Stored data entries
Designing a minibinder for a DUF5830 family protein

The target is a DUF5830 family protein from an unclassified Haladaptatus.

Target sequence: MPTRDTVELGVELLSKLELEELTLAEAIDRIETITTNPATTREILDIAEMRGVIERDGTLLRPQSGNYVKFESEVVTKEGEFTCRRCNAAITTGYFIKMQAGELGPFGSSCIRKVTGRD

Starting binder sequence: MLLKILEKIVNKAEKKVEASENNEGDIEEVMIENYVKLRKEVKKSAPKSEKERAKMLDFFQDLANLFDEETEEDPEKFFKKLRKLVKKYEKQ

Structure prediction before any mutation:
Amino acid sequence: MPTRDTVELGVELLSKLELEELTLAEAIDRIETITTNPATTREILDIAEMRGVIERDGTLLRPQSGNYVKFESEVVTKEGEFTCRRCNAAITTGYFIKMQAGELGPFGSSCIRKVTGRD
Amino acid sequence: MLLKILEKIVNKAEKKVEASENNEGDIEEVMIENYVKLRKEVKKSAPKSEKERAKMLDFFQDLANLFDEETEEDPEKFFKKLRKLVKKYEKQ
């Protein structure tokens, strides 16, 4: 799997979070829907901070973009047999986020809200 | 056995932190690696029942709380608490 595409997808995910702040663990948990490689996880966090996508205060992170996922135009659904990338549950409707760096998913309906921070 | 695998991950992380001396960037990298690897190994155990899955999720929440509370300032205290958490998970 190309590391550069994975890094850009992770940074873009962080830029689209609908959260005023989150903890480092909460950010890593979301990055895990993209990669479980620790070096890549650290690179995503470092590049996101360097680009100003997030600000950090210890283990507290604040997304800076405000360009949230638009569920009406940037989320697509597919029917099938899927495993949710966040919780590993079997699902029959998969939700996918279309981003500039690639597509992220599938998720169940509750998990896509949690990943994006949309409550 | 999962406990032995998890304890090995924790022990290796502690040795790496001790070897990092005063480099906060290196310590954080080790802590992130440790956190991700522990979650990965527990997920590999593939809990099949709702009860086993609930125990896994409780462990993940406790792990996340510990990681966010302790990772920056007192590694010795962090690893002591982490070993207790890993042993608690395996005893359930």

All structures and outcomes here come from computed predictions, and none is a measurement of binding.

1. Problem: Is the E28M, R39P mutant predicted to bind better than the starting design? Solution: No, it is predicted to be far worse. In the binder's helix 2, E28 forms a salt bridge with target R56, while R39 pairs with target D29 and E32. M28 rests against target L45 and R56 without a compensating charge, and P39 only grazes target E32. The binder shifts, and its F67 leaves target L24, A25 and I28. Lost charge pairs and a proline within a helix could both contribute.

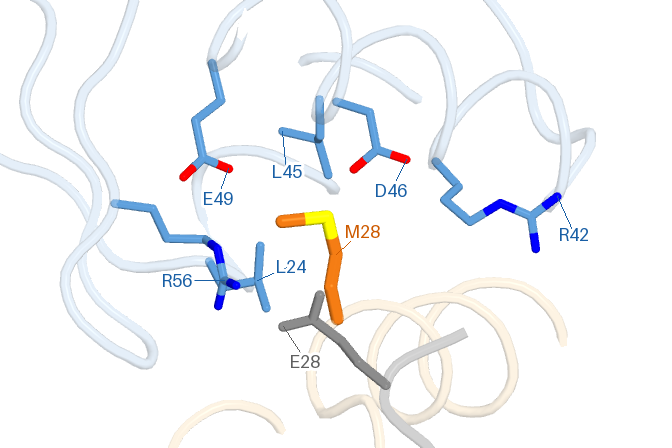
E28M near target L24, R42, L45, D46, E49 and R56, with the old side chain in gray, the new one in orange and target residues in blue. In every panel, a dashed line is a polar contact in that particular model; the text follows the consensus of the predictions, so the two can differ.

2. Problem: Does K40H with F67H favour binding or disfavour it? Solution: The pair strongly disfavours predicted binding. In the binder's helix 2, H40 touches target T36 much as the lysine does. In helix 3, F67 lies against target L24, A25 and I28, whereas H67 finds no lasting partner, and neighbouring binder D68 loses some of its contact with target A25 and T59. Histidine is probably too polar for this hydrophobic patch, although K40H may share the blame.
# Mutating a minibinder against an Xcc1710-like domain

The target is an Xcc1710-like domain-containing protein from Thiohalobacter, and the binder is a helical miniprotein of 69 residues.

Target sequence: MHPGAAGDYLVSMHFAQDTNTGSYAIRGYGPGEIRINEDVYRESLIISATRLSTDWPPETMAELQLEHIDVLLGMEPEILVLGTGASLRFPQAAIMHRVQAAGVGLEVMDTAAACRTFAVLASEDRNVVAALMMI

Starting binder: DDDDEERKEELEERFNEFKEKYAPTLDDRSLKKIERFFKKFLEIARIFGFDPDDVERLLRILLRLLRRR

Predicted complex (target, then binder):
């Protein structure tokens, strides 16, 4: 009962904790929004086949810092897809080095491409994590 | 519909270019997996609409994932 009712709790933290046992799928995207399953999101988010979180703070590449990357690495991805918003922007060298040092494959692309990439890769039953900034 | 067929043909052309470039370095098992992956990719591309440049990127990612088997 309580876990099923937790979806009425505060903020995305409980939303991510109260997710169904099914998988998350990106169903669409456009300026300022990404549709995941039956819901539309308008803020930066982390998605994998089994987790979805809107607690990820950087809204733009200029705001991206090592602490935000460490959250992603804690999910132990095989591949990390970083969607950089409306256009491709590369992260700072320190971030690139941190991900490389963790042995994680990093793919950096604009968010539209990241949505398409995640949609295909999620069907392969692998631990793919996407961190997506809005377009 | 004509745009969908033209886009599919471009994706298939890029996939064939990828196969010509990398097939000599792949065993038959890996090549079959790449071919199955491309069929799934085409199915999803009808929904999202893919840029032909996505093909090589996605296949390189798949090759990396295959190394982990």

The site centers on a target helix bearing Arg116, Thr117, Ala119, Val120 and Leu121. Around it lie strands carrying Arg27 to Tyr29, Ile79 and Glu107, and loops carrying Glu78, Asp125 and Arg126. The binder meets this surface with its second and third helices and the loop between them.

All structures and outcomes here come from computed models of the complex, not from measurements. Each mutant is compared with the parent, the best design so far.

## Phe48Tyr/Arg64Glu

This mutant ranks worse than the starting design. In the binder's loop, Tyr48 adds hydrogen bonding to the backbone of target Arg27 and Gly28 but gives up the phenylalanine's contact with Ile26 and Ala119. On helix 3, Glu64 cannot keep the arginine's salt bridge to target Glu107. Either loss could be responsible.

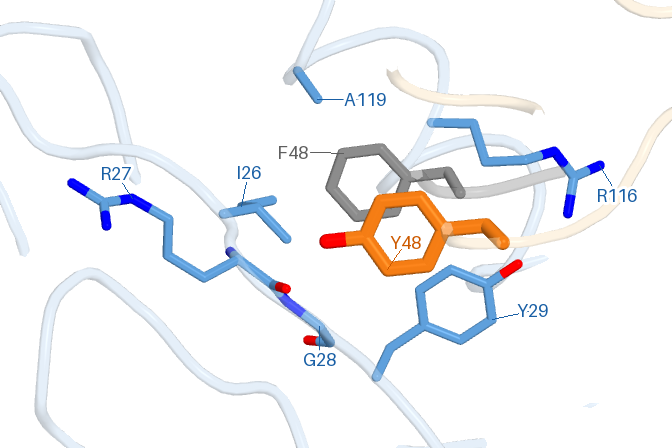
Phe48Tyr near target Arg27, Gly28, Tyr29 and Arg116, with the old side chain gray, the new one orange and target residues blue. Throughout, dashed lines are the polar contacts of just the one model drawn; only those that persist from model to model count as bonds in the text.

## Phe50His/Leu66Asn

§ **ACTION ITEM**
Write out the entries above verbatim; the pictures do not belong in your copy.

§ **ANSWER FOR THE TASK**
Designing a minibinder for a DUF5830 family protein

The target is a DUF5830 family protein from an unclassified Haladaptatus.

Target sequence: MPTRDTVELGVELLSKLELEELTLAEAIDRIETITTNPATTREILDIAEMRGVIERDGTLLRPQSGNYVKFESEVVTKEGEFTCRRCNAAITTGYFIKMQAGELGPFGSSCIRKVTGRD

Starting binder sequence: MLLKILEKIVNKAEKKVEASENNEGDIEEVMIENYVKLRKEVKKSAPKSEKERAKMLDFFQDLANLFDEETEEDPEKFFKKLRKLVKKYEKQ

Structure prediction before any mutation:
Amino acid sequence: MPTRDTVELGVELLSKLELEELTLAEAIDRIETITTNPATTREILDIAEMRGVIERDGTLLRPQSGNYVKFESEVVTKEGEFTCRRCNAAITTGYFIKMQAGELGPFGSSCIRKVTGRD
Amino acid sequence: MLLKILEKIVNKAEKKVEASENNEGDIEEVMIENYVKLRKEVKKSAPKSEKERAKMLDFFQDLANLFDEETEEDPEKFFKKLRKLVKKYEKQ
């Protein structure tokens, strides 16, 4: 799997979070829907901070973009047999986020809200 | 056995932190690696029942709380608490 595409997808995910702040663990948990490689996880966090996508205060992170996922135009659904990338549950409707760096998913309906921070 | 695998991950992380001396960037990298690897190994155990899955999720929440509370300032205290958490998970 190309590391550069994975890094850009992770940074873009962080830029689209609908959260005023989150903890480092909460950010890593979301990055895990993209990669479980620790070096890549650290690179995503470092590049996101360097680009100003997030600000950090210890283990507290604040997304800076405000360009949230638009569920009406940037989320697509597919029917099938899927495993949710966040919780590993079997699902029959998969939700996918279309981003500039690639597509992220599938998720169940509750998990896509949690990943994006949309409550 | 999962406990032995998890304890090995924790022990290796502690040795790496001790070897990092005063480099906060290196310590954080080790802590992130440790956190991700522990979650990965527990997920590999593939809990099949709702009860086993609930125990896994409780462990993940406790792990996340510990990681966010302790990772920056007192590694010795962090690893002591982490070993207790890993042993608690395996005893359930």

All structures and outcomes here come from computed predictions, and none is a measurement of binding.

1. Problem: Is the E28M, R39P mutant predicted to bind better than the starting design? Solution: No, it is predicted to be far worse. In the binder's helix 2, E28 forms a salt bridge with target R56, while R39 pairs with target D29 and E32. M28 rests against target L45 and R56 without a compensating charge, and P39 only grazes target E32. The binder shifts, and its F67 leaves target L24, A25 and I28. Lost charge pairs and a proline within a helix could both contribute.

E28M near target L24, R42, L45, D46, E49 and R56, with the old side chain in gray, the new one in orange and target residues in blue. In every panel, a dashed line is a polar contact in that particular model; the text follows the consensus of the predictions, so the two can differ.

2. Problem: Does K40H with F67H favour binding or disfavour it? Solution: The pair strongly disfavours predicted binding. In the binder's helix 2, H40 touches target T36 much as the lysine does. In helix 3, F67 lies against target L24, A25 and I28, whereas H67 finds no lasting partner, and neighbouring binder D68 loses some of its contact with target A25 and T59. Histidine is probably too polar for this hydrophobic patch, although K40H may share the blame.
# Mutating a minibinder against an Xcc1710-like domain

The target is an Xcc1710-like domain-containing protein from Thiohalobacter, and the binder is a helical miniprotein of 69 residues.

Target sequence: MHPGAAGDYLVSMHFAQDTNTGSYAIRGYGPGEIRINEDVYRESLIISATRLSTDWPPETMAELQLEHIDVLLGMEPEILVLGTGASLRFPQAAIMHRVQAAGVGLEVMDTAAACRTFAVLASEDRNVVAALMMI

Starting binder: DDDDEERKEELEERFNEFKEKYAPTLDDRSLKKIERFFKKFLEIARIFGFDPDDVERLLRILLRLLRRR

Predicted complex (target, then binder):
């Protein structure tokens, strides 16, 4: 009962904790929004086949810092897809080095491409994590 | 519909270019997996609409994932 009712709790933290046992799928995207399953999101988010979180703070590449990357690495991805918003922007060298040092494959692309990439890769039953900034 | 067929043909052309470039370095098992992956990719591309440049990127990612088997 309580876990099923937790979806009425505060903020995305409980939303991510109260997710169904099914998988998350990106169903669409456009300026300022990404549709995941039956819901539309308008803020930066982390998605994998089994987790979805809107607690990820950087809204733009200029705001991206090592602490935000460490959250992603804690999910132990095989591949990390970083969607950089409306256009491709590369992260700072320190971030690139941190991900490389963790042995994680990093793919950096604009968010539209990241949505398409995640949609295909999620069907392969692998631990793919996407961190997506809005377009 | 004509745009969908033209886009599919471009994706298939890029996939064939990828196969010509990398097939000599792949065993038959890996090549079959790449071919199955491309069929799934085409199915999803009808929904999202893919840029032909996505093909090589996605296949390189798949090759990396295959190394982990």

The site centers on a target helix bearing Arg116, Thr117, Ala119, Val120 and Leu121. Around it lie strands carrying Arg27 to Tyr29, Ile79 and Glu107, and loops carrying Glu78, Asp125 and Arg126. The binder meets this surface with its second and third helices and the loop between them.

All structures and outcomes here come from computed models of the complex, not from measurements. Each mutant is compared with the parent, the best design so far.

## Phe48Tyr/Arg64Glu

This mutant ranks worse than the starting design. In the binder's loop, Tyr48 adds hydrogen bonding to the backbone of target Arg27 and Gly28 but gives up the phenylalanine's contact with Ile26 and Ala119. On helix 3, Glu64 cannot keep the arginine's salt bridge to target Glu107. Either loss could be responsible.

Phe48Tyr near target Arg27, Gly28, Tyr29 and Arg116, with the old side chain gray, the new one orange and target residues blue. Throughout, dashed lines are the polar contacts of just the one model drawn; only those that persist from model to model count as bonds in the text.

## Phe50His/Leu66Asn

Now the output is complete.